Puis, cet instant de flottement surmonté, Banski, avec une rapidité extraordinaire, sort son feu.
— Jette ça ! je lui crie.
Mais il ne m’écoute pas, il a les yeux injectés de sang. Il ne prête aucune attention à moi. Toute sa fureur est tournée vers l’Américain.
— Salaud ! hurle-t-il. Enfant de putain ! Ordure, tu nous as donnés, hein ?
Il tire.
Le grand rouquin se casse en deux et glisse lentement contre le mur en se tenant le ventre.
— Salaud ! dit encore l’autre.
Une nouvelle balle ! Cette fois le rouquin la cloque dans son œil gauche. Le verre de ses lunettes est pulvérisé. Il reste un instant en équilibre, un ruisseau de sang coulant par la hideuse blessure, puis il tombe d’une masse sur le côté.
Tout ça s’est déroulé comme dans un rêve à une allure déréglée. Je presse à mon tour la détente de mon arme. Merde arabe ! Ce que je peux avoir les réflexes rouillés ! Faudra que je me les passe au minium un de ces jours…
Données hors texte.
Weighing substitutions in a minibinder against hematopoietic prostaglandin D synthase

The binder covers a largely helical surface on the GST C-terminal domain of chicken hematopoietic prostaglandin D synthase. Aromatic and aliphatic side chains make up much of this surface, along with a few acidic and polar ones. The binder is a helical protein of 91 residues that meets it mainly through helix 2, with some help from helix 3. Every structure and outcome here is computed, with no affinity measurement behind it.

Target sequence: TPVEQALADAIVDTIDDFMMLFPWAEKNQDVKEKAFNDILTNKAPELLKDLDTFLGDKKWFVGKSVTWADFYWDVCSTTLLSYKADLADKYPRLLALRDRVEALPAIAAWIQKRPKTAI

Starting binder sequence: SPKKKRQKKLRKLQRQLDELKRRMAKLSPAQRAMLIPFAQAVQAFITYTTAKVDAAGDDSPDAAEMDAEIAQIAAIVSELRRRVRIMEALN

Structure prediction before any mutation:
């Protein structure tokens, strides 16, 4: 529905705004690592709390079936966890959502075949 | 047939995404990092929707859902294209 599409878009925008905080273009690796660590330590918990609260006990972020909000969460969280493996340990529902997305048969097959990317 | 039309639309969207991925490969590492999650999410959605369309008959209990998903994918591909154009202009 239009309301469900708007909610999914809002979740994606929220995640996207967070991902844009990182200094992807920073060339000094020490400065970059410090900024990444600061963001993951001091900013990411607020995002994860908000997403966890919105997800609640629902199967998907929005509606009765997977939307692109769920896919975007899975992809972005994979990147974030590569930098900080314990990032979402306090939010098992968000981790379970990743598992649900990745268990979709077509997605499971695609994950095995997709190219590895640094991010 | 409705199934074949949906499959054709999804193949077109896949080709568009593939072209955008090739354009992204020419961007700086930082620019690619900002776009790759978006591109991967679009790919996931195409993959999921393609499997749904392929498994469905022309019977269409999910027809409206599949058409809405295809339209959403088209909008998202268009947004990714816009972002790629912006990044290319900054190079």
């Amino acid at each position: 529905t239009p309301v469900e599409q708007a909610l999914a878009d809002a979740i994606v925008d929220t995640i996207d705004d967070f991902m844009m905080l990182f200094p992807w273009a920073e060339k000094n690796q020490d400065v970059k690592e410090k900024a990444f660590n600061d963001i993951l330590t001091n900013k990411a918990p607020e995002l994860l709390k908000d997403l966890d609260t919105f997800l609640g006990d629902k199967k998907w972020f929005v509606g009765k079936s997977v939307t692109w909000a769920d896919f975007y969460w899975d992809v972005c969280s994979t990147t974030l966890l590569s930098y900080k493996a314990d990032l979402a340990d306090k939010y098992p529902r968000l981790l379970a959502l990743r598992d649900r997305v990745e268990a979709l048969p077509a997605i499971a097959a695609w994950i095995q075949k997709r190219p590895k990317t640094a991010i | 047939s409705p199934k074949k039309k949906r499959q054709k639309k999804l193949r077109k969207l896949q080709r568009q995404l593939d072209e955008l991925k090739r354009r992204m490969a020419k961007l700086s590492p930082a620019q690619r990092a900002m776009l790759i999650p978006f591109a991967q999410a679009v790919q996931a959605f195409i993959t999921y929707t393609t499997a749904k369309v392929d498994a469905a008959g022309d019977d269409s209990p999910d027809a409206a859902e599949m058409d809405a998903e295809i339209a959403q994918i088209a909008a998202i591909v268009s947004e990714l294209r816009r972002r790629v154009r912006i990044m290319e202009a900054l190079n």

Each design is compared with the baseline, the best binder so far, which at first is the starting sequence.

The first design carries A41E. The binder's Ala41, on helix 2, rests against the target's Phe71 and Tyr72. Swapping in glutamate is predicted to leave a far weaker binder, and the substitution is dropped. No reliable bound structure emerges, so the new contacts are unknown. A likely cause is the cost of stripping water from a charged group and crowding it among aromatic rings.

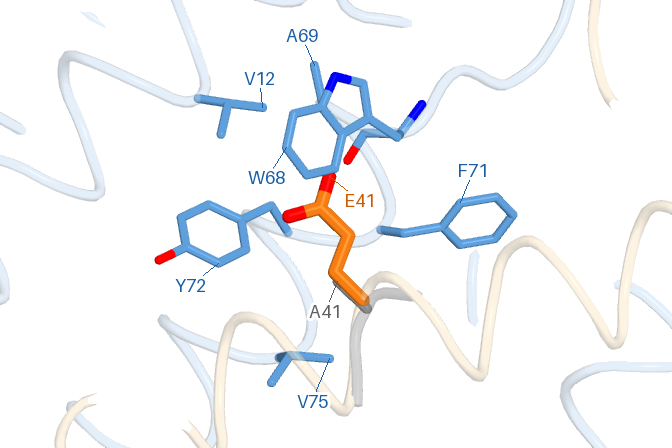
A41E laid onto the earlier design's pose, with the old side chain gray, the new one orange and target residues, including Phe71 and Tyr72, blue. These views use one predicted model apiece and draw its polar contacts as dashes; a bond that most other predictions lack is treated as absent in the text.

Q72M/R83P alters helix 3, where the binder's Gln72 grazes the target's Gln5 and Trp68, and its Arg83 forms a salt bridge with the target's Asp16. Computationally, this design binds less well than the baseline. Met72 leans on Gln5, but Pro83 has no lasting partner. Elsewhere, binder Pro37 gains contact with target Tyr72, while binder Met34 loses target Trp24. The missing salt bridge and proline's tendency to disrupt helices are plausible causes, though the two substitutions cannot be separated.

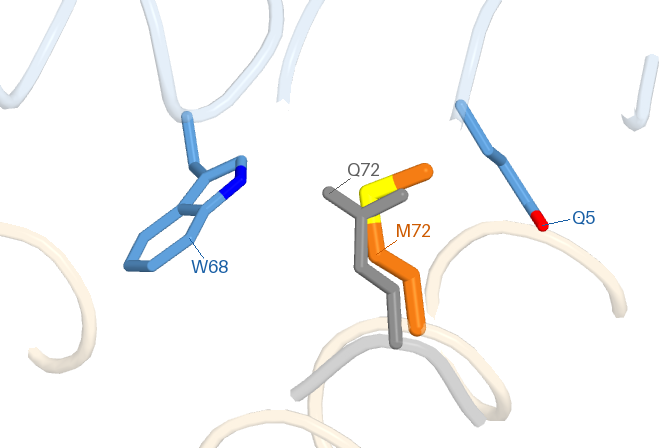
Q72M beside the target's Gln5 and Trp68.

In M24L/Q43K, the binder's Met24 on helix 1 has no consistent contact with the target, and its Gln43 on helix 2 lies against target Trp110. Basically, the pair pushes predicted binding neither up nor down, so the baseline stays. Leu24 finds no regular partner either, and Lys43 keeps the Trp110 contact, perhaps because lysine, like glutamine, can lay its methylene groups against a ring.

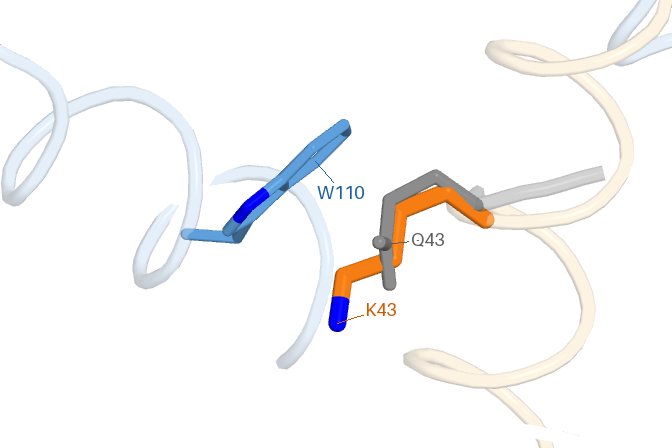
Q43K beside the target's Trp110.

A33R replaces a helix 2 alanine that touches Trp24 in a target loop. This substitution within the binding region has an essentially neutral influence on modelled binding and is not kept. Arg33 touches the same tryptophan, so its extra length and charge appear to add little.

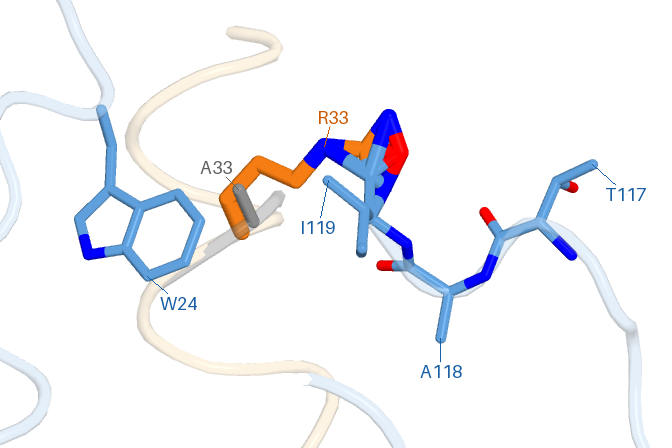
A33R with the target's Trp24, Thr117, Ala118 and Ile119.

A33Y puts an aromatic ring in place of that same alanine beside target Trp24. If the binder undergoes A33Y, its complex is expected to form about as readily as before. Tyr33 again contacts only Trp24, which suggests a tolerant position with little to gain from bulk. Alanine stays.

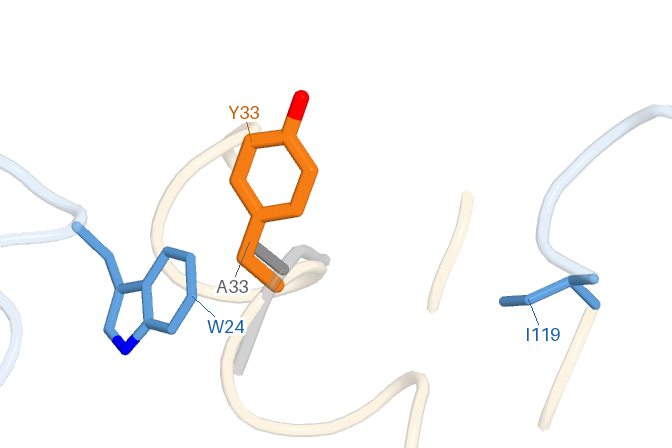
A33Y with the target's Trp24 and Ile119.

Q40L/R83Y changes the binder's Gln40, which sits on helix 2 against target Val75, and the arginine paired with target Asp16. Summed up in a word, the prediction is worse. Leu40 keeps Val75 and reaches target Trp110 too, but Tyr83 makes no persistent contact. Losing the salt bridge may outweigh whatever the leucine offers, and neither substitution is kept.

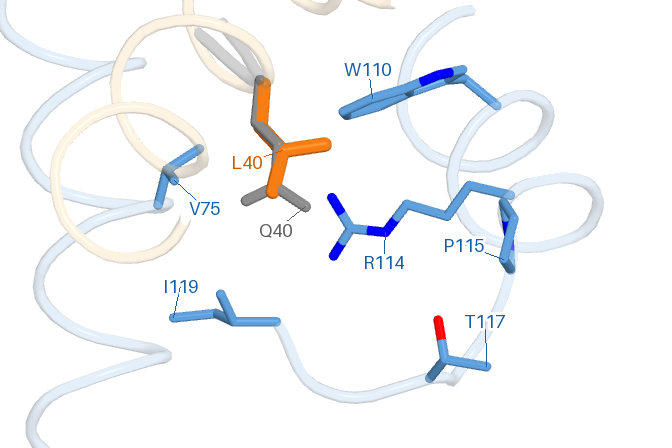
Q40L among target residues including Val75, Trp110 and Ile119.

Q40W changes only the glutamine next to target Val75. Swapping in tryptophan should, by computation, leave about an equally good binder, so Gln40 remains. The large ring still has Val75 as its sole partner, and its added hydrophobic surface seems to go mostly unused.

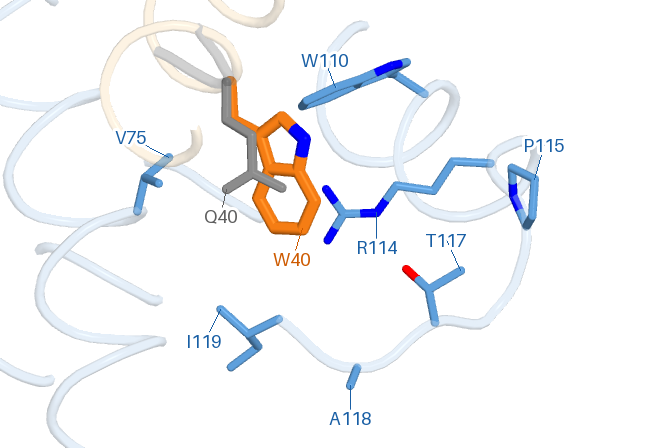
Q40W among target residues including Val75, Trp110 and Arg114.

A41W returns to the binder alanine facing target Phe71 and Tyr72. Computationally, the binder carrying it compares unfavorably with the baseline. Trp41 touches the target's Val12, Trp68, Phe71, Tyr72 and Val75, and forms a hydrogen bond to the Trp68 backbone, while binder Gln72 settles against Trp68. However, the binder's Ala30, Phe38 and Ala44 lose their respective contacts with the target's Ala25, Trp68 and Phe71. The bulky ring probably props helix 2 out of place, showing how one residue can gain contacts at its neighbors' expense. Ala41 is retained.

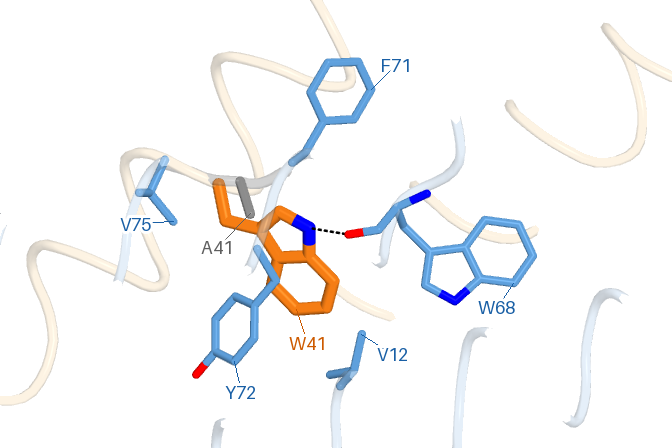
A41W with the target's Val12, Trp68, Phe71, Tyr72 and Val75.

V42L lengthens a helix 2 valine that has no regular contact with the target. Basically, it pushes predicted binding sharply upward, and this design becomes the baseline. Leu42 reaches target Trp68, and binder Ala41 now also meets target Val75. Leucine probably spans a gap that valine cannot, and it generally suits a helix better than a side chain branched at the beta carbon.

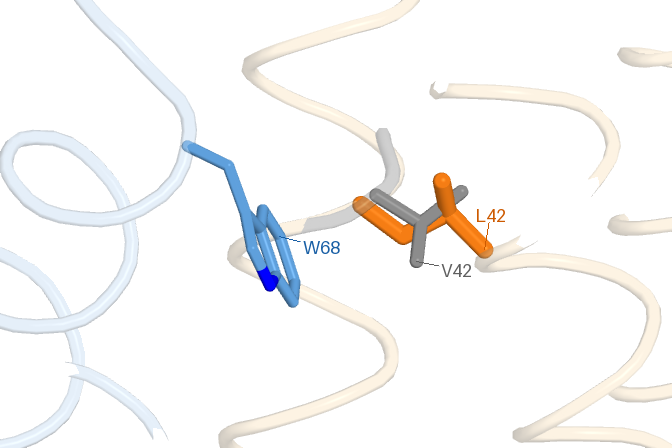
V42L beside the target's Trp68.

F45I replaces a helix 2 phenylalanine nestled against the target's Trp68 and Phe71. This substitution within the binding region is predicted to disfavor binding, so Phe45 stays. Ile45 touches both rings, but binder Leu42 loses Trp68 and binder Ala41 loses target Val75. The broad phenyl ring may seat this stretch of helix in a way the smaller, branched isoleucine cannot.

Banski pousse un hurlement qui doit s’entendre jusqu’à Formose. J’ai peut-être les réflexes rouillés, mais mon œil est juste. Ma balle vient de lui faire sauter trois doigts de sa main droite. Son revolver est par terre et ses morceaux de salsifis pendent au bout de sa main comme des branches cassées.